Jabison drove us back by an alternate route. This track avoids the creek crossing that provided so much exercise earlier. What a fabulous trip this turned out to be as the troopie dashed along the track, a track overgrown by metre plus high grass. The grass was lit up, almost disembodied in the brilliant light of the setting sun. The rays of light were broad beams of illumination into forest, down hills and across grassland interspersed with early night shadow.. As we drove along, Jabison told us some wonderful stories of this place. This area, a plain ringed by five low hills is full of secret places. We passed the men’s place earlier but here were many more. There is a swamp where the people can swim. This swamp has permanent water and has a great lizard, bigger than a crocodile. This great beast stays under the water as it has done for a very long time. Only one thing will cause if to attack and eat a child or adult in the water or lounging on its grassy banks. This is if someone is talking another language to the local people of Yuendumu. They themselves are always safe unless they speak another language. One day a coloured fella brought a group of children to swim and while they played in the water, he saw something big deep in the water. He warned them all to only speak in their language which was hard for him as he was not fluent in the language. No one came to any harm but he was still worried he would get blamed if some of the children got eaten. By the way, Aboriginals call themselves the people and we are the coloured people.

Further along he told us about Bigfoot, a giant who would eat the people, the grown ups and the children of Yuendumu. Anyone who got last or even went out at night was not safe from him. He lived in a cave still called the Giants Hole and he was so big and so strong, he would move a massive rock to form a door. One day the people had had enough and a warrior called Bint Ji ( I have not got the names quite right so apologies to everyone for this) who with other warriors killed the giant, once and for all freeing the people from him..

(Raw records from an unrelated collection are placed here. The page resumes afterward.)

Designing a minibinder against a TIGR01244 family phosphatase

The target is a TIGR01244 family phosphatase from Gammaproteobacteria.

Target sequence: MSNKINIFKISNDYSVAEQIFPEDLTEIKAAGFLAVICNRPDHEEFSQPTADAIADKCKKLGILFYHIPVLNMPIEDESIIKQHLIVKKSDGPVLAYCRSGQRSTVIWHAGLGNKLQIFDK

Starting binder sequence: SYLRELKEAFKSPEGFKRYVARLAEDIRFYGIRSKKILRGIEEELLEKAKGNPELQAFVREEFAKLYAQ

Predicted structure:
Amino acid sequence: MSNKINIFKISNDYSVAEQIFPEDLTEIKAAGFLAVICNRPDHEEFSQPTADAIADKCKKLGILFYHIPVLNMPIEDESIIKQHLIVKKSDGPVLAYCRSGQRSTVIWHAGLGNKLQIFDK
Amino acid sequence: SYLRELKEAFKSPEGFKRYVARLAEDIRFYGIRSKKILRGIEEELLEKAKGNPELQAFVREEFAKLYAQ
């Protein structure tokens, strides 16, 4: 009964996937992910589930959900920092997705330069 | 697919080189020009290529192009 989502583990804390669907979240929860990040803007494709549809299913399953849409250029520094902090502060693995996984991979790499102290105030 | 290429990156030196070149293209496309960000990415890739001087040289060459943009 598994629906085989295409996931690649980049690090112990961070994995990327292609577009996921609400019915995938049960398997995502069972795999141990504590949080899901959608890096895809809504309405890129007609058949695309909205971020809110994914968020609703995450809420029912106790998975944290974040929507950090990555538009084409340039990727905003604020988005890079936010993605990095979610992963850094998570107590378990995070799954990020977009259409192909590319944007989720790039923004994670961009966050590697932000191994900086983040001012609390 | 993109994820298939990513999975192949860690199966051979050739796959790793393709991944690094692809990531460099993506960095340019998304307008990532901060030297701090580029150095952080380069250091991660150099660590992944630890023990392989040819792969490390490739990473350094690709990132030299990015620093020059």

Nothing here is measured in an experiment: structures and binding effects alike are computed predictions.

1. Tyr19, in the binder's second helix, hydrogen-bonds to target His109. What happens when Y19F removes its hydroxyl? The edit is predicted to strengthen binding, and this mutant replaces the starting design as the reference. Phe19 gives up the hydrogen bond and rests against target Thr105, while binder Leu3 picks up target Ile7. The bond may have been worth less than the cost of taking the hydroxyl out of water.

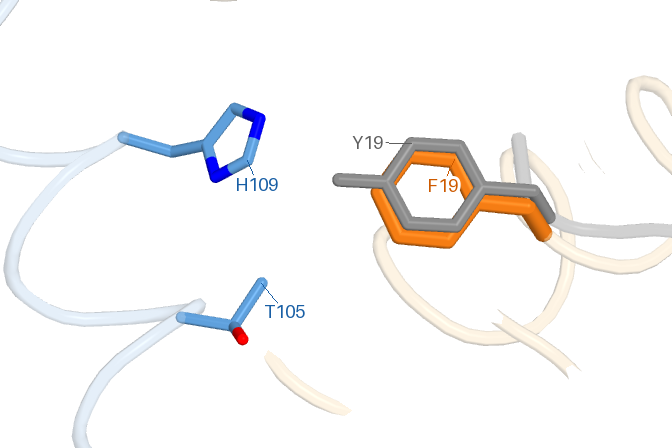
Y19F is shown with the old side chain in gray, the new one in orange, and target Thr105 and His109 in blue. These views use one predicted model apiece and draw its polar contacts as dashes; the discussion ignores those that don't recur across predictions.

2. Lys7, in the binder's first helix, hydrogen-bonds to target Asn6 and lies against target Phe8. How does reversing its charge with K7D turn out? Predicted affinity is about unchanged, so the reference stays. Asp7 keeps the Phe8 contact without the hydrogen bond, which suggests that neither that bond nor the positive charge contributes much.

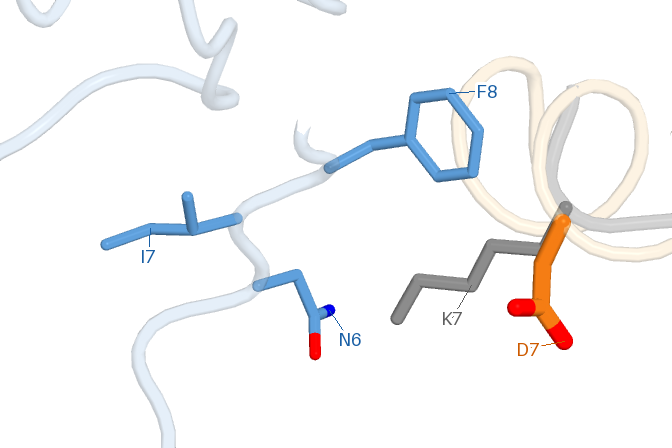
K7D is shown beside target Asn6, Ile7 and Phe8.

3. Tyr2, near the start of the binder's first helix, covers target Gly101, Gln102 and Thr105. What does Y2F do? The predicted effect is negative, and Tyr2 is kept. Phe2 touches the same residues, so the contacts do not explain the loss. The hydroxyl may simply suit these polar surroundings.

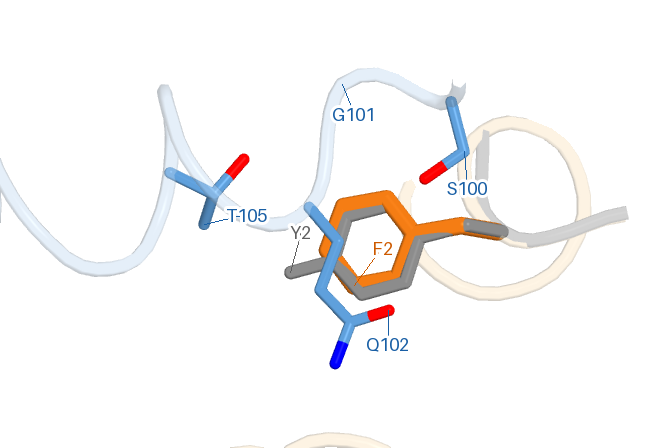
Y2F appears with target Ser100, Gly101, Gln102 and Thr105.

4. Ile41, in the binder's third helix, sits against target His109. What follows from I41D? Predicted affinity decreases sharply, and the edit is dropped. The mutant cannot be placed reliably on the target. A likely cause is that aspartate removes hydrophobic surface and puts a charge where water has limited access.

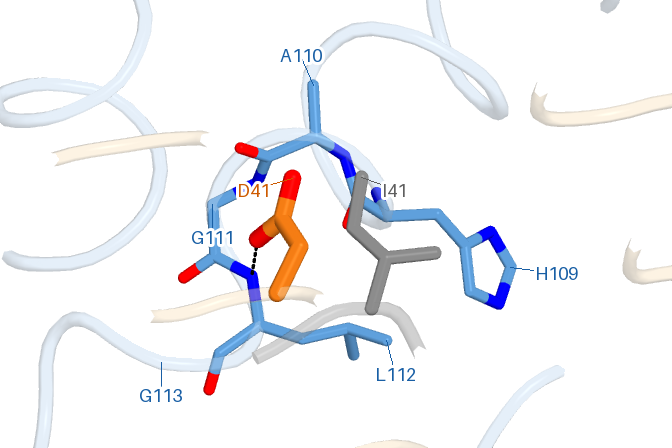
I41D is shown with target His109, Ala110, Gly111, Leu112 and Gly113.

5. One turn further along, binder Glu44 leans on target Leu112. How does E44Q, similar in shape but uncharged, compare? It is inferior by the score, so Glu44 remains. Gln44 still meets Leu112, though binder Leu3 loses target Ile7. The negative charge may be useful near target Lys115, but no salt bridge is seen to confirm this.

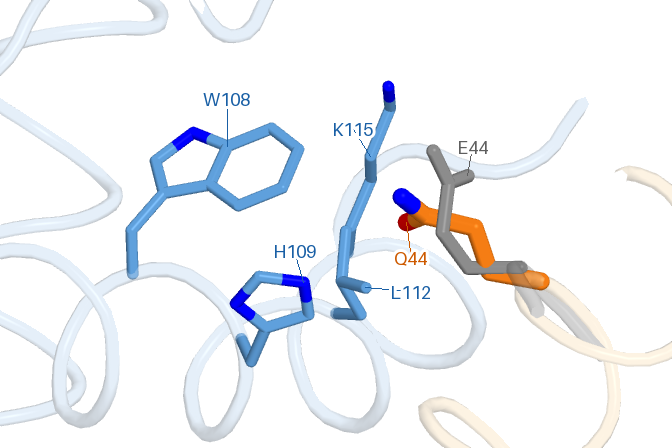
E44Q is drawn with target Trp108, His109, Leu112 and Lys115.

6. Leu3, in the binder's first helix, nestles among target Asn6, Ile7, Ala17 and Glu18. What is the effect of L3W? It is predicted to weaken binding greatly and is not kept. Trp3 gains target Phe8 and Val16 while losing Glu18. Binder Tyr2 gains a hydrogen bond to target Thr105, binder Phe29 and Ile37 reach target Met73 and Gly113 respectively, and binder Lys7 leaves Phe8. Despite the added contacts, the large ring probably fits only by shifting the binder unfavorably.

Today, if it rains, and rains and night comes, in Papunya which is not far from here, if you go out you will see giants carrying huge burning fire sticks. But you can never tell anyone because they invariably will catch you and eat you. 

By now our track had joined the Halls Creek road, and we crossed Mission Creek at in more gentile style. The sun was setting apace now and the clouds formed huge folds of richly glowing colour. As we pulled up outside our house, we thanked Jabison profusely then walked across the sandy road to take photographs. We had seen Beryl, who is one of the nurses, standing on the road doing just that with her iPhone. We ignored the barking dogs and watched the sunset with its splendid desert colours light up the western sky. Wow!